Results: 3D angiography was useful in differentiating intramedullary lesions from perimedullary surface lesions; detecting arterial, nidal, or venous aneurysms; and evaluating the 3D structure of the lesion as well as the relationship between the malformation and its draining veins or surrounding bony structures. In specific situations, it obviated the need for contrast-enhanced conventional or 3D CT, as well as for lateral or oblique angiographic views, which are sometimes difficult to obtain with good quality. No 3D angiography-related complications were experienced. Some limitations in the definition of small vessel anatomy in the reconstructed images were noted.

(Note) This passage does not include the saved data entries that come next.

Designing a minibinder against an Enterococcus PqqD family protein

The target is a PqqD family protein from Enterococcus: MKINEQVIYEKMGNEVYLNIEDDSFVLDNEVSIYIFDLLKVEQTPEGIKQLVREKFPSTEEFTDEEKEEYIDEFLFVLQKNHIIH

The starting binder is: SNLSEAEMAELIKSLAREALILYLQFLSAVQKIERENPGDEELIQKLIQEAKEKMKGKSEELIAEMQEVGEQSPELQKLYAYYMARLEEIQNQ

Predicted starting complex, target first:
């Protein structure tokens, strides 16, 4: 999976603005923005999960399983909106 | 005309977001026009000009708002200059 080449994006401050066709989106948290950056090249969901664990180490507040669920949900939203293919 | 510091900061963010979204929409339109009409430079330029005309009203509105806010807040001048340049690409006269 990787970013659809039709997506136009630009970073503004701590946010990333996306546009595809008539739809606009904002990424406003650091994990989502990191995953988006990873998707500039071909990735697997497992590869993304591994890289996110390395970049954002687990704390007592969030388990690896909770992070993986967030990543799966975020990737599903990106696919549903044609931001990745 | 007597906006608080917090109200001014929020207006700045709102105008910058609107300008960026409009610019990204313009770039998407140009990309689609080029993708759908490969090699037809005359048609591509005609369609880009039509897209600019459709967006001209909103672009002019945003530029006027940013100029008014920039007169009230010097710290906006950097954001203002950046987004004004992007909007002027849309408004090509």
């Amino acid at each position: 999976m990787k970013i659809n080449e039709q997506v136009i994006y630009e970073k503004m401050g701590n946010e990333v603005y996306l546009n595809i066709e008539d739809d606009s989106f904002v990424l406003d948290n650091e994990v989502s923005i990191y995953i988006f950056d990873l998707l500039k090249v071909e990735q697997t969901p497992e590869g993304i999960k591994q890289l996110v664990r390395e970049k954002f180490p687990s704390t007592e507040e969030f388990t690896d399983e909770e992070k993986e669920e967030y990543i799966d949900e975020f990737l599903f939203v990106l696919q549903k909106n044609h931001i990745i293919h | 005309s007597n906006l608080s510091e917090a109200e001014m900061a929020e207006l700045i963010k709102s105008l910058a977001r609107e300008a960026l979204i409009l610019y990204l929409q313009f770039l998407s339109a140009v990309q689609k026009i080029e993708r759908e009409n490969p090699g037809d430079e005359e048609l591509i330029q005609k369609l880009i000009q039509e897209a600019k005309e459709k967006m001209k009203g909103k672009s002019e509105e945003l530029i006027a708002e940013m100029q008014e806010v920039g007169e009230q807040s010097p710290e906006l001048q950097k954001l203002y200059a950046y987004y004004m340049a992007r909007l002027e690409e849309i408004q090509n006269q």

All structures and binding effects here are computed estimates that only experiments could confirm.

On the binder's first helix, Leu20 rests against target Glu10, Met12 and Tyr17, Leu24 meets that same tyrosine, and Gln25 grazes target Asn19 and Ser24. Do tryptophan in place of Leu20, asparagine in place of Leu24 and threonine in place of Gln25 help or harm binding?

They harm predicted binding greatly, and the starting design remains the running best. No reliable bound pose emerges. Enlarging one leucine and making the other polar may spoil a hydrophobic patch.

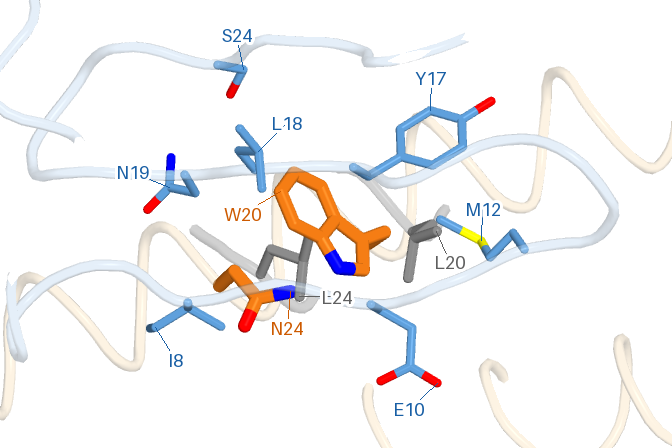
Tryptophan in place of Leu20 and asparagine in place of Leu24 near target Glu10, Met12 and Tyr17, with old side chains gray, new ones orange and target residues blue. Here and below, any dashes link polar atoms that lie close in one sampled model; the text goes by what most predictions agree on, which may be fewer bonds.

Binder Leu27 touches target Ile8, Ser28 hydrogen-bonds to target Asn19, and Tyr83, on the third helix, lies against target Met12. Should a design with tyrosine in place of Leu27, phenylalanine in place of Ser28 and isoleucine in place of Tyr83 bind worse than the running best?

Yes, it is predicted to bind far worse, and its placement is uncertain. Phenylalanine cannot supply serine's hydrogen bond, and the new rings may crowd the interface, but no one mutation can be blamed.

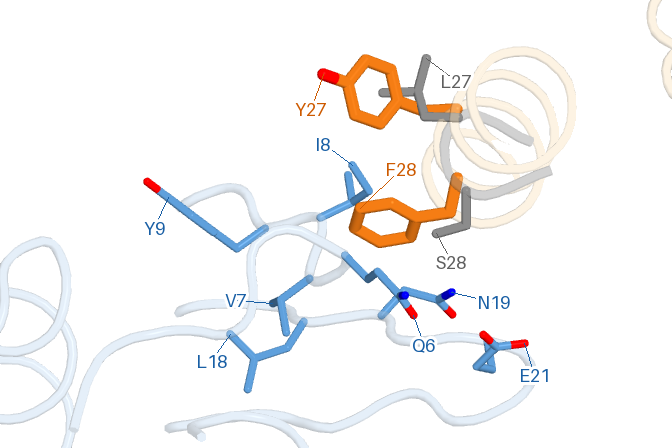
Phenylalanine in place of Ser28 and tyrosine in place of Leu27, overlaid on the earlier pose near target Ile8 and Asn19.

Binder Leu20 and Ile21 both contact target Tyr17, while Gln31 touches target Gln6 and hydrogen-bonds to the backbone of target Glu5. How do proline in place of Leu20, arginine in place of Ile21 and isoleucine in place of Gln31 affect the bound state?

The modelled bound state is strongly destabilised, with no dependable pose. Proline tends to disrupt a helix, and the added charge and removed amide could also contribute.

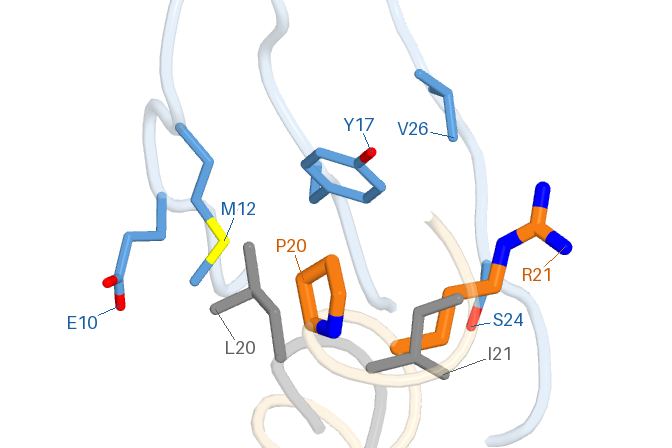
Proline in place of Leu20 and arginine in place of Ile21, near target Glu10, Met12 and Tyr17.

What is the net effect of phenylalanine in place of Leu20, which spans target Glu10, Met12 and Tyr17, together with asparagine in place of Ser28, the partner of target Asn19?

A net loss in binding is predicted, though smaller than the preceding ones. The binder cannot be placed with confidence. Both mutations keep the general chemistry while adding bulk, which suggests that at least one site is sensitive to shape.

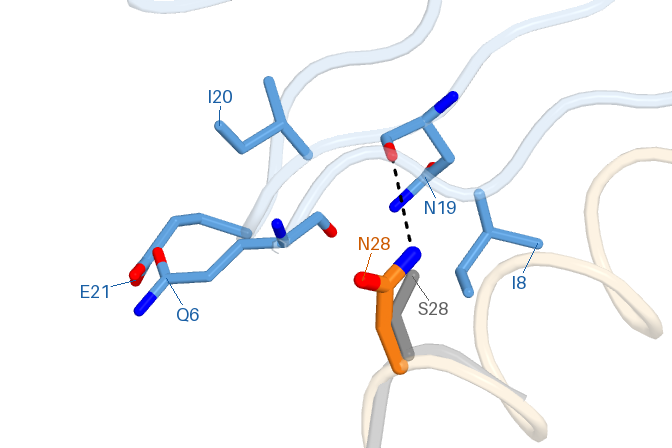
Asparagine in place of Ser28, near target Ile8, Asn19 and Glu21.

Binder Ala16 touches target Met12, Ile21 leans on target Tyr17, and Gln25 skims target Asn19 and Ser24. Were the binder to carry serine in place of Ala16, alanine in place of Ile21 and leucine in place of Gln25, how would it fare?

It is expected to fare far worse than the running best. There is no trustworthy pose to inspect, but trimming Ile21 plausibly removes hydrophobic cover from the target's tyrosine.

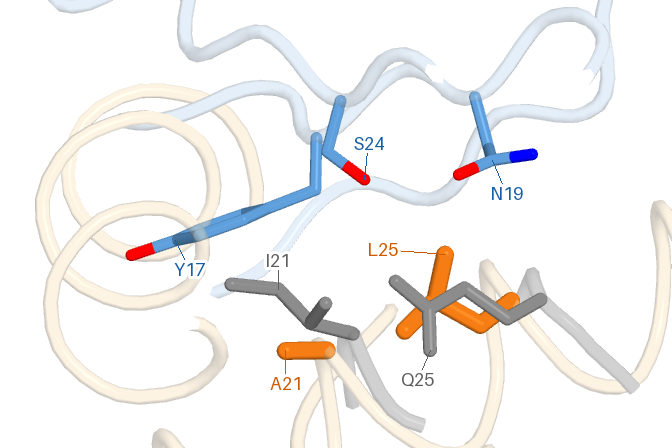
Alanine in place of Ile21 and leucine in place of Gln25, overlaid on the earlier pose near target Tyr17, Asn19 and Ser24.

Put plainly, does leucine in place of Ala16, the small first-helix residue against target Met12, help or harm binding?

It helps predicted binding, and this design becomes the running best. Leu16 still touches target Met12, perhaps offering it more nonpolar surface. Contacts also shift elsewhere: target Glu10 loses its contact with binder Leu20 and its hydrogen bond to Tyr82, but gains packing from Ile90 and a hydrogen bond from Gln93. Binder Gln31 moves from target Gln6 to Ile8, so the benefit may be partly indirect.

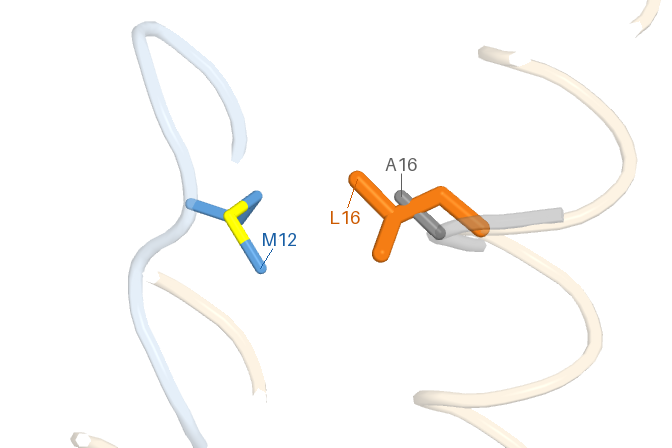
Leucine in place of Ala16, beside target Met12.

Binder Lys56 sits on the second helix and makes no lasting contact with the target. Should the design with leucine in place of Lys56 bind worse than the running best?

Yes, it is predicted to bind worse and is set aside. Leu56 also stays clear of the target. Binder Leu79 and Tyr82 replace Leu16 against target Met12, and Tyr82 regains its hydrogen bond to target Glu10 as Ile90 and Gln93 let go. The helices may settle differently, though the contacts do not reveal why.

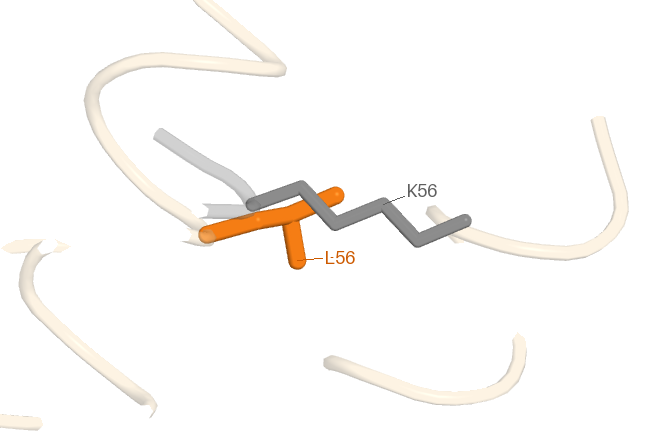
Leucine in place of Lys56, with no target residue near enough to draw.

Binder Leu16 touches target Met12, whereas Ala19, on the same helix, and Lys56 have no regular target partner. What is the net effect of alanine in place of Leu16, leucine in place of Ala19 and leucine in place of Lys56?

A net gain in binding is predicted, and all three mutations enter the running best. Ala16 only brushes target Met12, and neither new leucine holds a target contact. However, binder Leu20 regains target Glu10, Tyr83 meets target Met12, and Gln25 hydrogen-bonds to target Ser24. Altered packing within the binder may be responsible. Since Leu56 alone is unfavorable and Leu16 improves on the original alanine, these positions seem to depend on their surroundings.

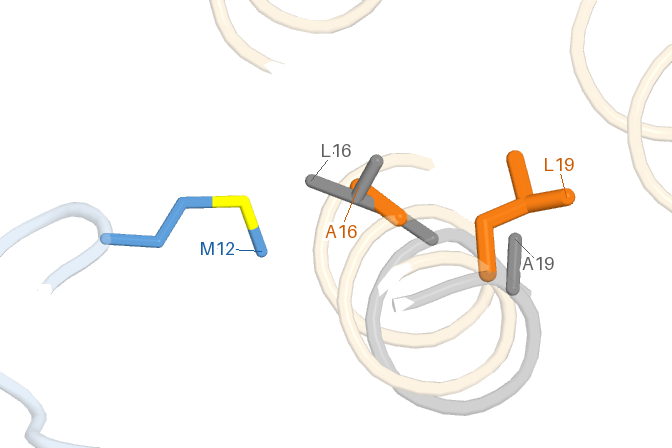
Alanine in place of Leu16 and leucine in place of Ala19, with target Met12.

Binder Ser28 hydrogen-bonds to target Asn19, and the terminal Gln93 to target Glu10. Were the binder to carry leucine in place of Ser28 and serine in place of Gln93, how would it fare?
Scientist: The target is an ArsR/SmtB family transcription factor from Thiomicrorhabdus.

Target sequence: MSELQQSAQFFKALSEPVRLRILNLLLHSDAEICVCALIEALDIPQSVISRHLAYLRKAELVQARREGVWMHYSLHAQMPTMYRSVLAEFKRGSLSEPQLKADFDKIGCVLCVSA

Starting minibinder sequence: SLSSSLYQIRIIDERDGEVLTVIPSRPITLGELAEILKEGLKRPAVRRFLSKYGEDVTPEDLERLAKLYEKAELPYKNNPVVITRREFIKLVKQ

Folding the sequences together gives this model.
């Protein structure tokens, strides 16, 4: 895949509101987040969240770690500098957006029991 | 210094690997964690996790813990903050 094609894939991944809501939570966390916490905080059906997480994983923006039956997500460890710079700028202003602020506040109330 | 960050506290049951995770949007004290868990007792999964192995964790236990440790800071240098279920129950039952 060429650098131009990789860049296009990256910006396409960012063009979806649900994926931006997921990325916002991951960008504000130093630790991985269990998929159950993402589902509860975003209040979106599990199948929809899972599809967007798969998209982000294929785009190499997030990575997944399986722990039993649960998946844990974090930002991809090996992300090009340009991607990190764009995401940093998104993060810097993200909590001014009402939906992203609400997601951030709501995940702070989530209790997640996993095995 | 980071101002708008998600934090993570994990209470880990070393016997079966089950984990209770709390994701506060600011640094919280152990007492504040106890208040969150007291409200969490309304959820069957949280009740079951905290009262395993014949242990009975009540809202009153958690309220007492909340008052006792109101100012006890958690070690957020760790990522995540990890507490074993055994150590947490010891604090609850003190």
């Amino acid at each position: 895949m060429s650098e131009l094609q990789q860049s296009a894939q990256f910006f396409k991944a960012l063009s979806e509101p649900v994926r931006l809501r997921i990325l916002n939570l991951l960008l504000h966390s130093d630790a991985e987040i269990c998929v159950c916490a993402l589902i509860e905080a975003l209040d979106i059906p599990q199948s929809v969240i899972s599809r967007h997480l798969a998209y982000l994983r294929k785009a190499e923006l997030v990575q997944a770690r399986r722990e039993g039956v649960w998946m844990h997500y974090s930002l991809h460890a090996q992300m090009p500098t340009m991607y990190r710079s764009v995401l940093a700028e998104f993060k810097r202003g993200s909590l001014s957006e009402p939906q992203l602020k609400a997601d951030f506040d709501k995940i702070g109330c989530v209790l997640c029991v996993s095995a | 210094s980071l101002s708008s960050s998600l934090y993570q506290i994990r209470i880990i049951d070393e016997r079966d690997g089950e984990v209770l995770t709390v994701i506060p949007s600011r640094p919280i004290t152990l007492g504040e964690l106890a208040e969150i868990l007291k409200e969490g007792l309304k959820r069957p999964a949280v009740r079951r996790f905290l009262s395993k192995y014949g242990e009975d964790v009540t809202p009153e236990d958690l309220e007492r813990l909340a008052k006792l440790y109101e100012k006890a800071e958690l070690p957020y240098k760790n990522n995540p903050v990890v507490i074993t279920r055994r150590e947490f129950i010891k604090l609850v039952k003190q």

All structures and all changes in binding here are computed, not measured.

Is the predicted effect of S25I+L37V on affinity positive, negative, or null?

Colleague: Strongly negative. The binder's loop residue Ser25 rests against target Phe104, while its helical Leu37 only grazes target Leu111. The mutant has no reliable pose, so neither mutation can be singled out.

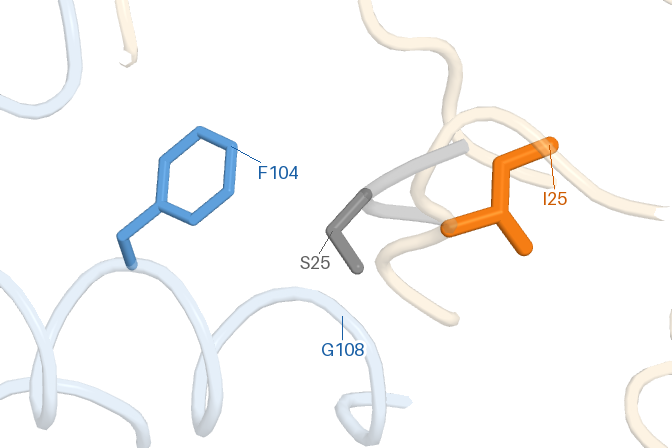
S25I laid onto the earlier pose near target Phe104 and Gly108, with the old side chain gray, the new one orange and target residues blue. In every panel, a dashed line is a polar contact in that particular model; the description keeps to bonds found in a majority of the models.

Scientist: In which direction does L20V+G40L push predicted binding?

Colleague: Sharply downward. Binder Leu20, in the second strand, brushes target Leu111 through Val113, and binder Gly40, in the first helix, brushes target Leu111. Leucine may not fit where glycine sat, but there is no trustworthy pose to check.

Conclusion: In this small series of patients, 3D angiography was safe and useful for evaluation of the 3D vascular anatomy of spinal vascular malformations.

Fig 1.

Patient 8, 54-year-old male patient with spinal dural AVF. A, Unsubtracted anteroposterior (AP) (left) and subtracted lateral (right) spinal angiograms of left T12 intercostal artery show the spinal dural fistula. (arrow [AP projection], angiographic catheter; double arrow [AP projection], site of fistula at the dural sleeve; arrowhead [AP and lateral projection], anterior draining spinal vein). B, 3D reconstruction of T12 intercostal rotational injection with partial opacification of the spinal column shows the site of the fistula (double arrow) in relation to the venous drainage (arrowhead). C, Computer-generated rotation of the reconstructed image with a thin region of interest allows for a better demonstration of the fistula entering the intervertebral foramen. D, Lateral projection of the 3D-reconstructed rotational image after successful obliteration of the fistula. E, Similar view as in C, with the glue cast seen entering the spinal canal via the intervertebral foramen (double arrow).

Fig 2.

Patient 4, 26-year-old female patient with spinal cord AVM. A, AP (left) and lateral (right) subtracted spinal angiograms from the left T10 intercostal artery, demonstrating the supply to this conus AVM from the anterior spinal artery (arrow [AP projection]). Lazorthe’s basket is identified at the tip of the conus (double arrows [AP and lateral projections]). B, 3D-RSA in the lateral projection shows several feeders to this primarily superficial pial malformation (arrow).

Fig 3.

Patient 1, 20-year-old male patient with spinal cord AVM. A, Lateral spinal angiogram of the left vertebral artery for this cervical AVM with contribution from multiple cervical levels. B, 3D-RSA in the same projection as the prior study with enhanced detail in the course of the various feeding vessels. Note the depth of field created by the shadowing techniques provided in the software.

Fig 4.

Patient 13, 51-year-old female patient with spinal cord AVM. A, AP vertebral injection demonstrating supply to this cervical AVM from anterior and posterior spinal arteries. Note the duplication of the anterior spinal artery revealed by this view (arrow). B, Lateral projection in the early (left) and late (right) arterial phases demonstrating the anterior spinal artery (arrow [early phase]) and the posterior draining vein (double arrows [late phase]). C, 3D-RSA of the vertebral artery injection demonstrating resolution of fine details as depicted by the presence of the duplicated anterior spinal artery (arrow). Note the presence of the nidal aneurysm (double arrow).